At the same time there is now a range of technologies emerging that can act as substitutes or competitors for grid capacity. The grid itself may be regulated as a monopoly service but, in fact, there are alternatives to augmenting the capacity of the grid by using small-scale power generation, energy storage and also information and communications technology to automatically shift demand in time.
So how do we deal with this in regulating and designing the energy market?
Reeves provides two guidepoints
1) We must strive to enhance and facilitate competition in the energy market where possible and minimise the scope of what networks can claim as part of their monopoly domain and contain their power to restrict competition.
2) We need to reform the structure of power prices away from being based on a single flat charge per kilowatt-hour irrespective of what time it is consumed, to a two-part tariff where consumers pay not just for the energy they consume, but also how much network capacity they use during peak periods (what Reeves calls a “demand charge”).
The two points above are highly interrelated. There is scope for networks to be exposed to greater competition. But at the same time for this to happen there needs to be a change in pricing electricity that provides a reward for those who can reduce the need for network capacity. How this reward is allocated should not be at the discretion of network businesses (which is the case presently).
As Reeves notes:
This is what we need to see in the network sector, with a transformation from the network sector seeing itself a one-way carrier of energy, to a platform to support generation, storage and demand management. Tariff reform – from energy-based usage charges to a demand based service charge – is an essential part of this response in redefining the nature of the service provided by the regulated network.
The problem, however, is that there is large room for tariff reform to be done poorly and in a way that rather than facilitating competition, actually inhibits it.
If we are going to start charging customers large amounts of money for demand they place on the network during peak periods, we should also provide them with large rewards for relieving demand on the network during peak periods where they offset the demand of their neighbours via power exports. The debate so far seems to have completely ignored this fundamental counter-requirement for rewarding power exports.
If I install a battery system it can certainly offset my own demand for power throughput and load on the transformer during peak periods. This would be encouraged by charging me (or power retailers more generally) a network peak-demand charge.
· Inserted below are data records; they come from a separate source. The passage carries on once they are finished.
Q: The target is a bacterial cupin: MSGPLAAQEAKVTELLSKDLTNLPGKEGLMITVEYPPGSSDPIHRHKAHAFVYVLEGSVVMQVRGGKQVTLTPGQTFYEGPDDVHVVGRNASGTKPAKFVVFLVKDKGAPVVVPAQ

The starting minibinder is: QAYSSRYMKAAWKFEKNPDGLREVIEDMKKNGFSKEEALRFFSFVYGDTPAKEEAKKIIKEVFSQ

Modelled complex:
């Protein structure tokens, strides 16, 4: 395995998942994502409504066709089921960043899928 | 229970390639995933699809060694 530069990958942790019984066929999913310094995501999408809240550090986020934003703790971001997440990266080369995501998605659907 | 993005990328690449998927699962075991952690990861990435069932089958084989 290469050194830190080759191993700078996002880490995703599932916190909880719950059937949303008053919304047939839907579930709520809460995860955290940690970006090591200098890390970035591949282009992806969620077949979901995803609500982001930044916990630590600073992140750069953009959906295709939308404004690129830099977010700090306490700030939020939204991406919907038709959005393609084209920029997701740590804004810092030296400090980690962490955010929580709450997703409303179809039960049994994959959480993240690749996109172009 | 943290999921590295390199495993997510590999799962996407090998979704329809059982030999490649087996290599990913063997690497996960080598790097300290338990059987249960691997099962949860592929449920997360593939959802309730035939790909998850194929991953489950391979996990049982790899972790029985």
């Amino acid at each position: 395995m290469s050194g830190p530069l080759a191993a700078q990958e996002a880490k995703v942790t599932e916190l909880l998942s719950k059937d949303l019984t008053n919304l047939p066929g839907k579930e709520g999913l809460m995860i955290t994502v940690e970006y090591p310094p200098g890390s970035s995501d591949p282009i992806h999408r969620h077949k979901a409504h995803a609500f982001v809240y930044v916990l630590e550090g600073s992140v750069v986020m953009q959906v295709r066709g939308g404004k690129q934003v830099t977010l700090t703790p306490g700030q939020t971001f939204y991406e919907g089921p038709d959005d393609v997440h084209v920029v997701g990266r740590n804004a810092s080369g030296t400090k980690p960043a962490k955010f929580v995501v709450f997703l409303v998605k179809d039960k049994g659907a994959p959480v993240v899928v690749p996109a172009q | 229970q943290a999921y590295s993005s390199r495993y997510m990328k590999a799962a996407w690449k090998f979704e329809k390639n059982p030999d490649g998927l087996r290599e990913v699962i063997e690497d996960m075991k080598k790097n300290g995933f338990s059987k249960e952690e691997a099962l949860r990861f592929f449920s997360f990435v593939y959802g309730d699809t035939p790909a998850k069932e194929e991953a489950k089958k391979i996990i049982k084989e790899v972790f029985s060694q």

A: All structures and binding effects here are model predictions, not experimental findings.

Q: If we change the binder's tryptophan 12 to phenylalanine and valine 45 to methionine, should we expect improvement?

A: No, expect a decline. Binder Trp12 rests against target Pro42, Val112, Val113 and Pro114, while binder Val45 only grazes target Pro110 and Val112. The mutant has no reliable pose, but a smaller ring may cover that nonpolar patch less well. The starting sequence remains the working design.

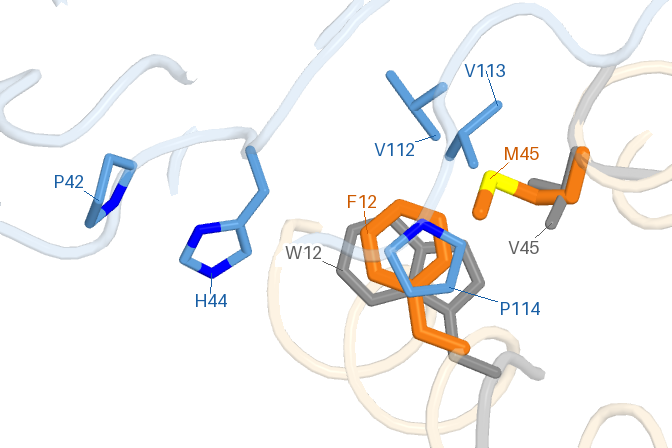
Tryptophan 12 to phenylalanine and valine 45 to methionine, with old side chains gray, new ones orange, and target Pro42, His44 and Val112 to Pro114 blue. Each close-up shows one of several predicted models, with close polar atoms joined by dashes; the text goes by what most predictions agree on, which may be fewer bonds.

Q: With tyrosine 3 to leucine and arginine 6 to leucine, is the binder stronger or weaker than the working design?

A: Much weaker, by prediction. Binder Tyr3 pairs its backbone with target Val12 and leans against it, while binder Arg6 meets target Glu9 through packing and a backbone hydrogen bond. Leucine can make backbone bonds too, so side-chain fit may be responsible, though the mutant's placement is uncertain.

That’s good and represents progress over the current state.
But I might not be at home during the peak period and that battery system could do exactly the same job in relieving load on the transformer by being drawn upon by my neighbour via my battery exporting to the grid. Yet under the present regime government energy officials seem to think I’m only entitled to be paid the same price for my exported power as generators a hundred kilometres away from my neighbour, who would put load on the network transformer before reaching my neighbour.
In addition, there is no reason why someone who isn’t a power customer couldn’t also install battery systems or some other power supply downstream of the transformer that is capable of exporting power to the grid during peak periods. Why shouldn’t they get paid a price for relieving network capacity approximating the charge a customer is forced to pay for consuming that network capacity?
Presently if I want to get paid more than the wholesale value of electricity then I have to negotiate with the monopoly network business for a payment which is almost entirely at their discretion and subject to a set of rules that they get to define, based on information that I don’t have access to.
Why does a monopoly provider get to decide whether or not I’m allowed to compete with them?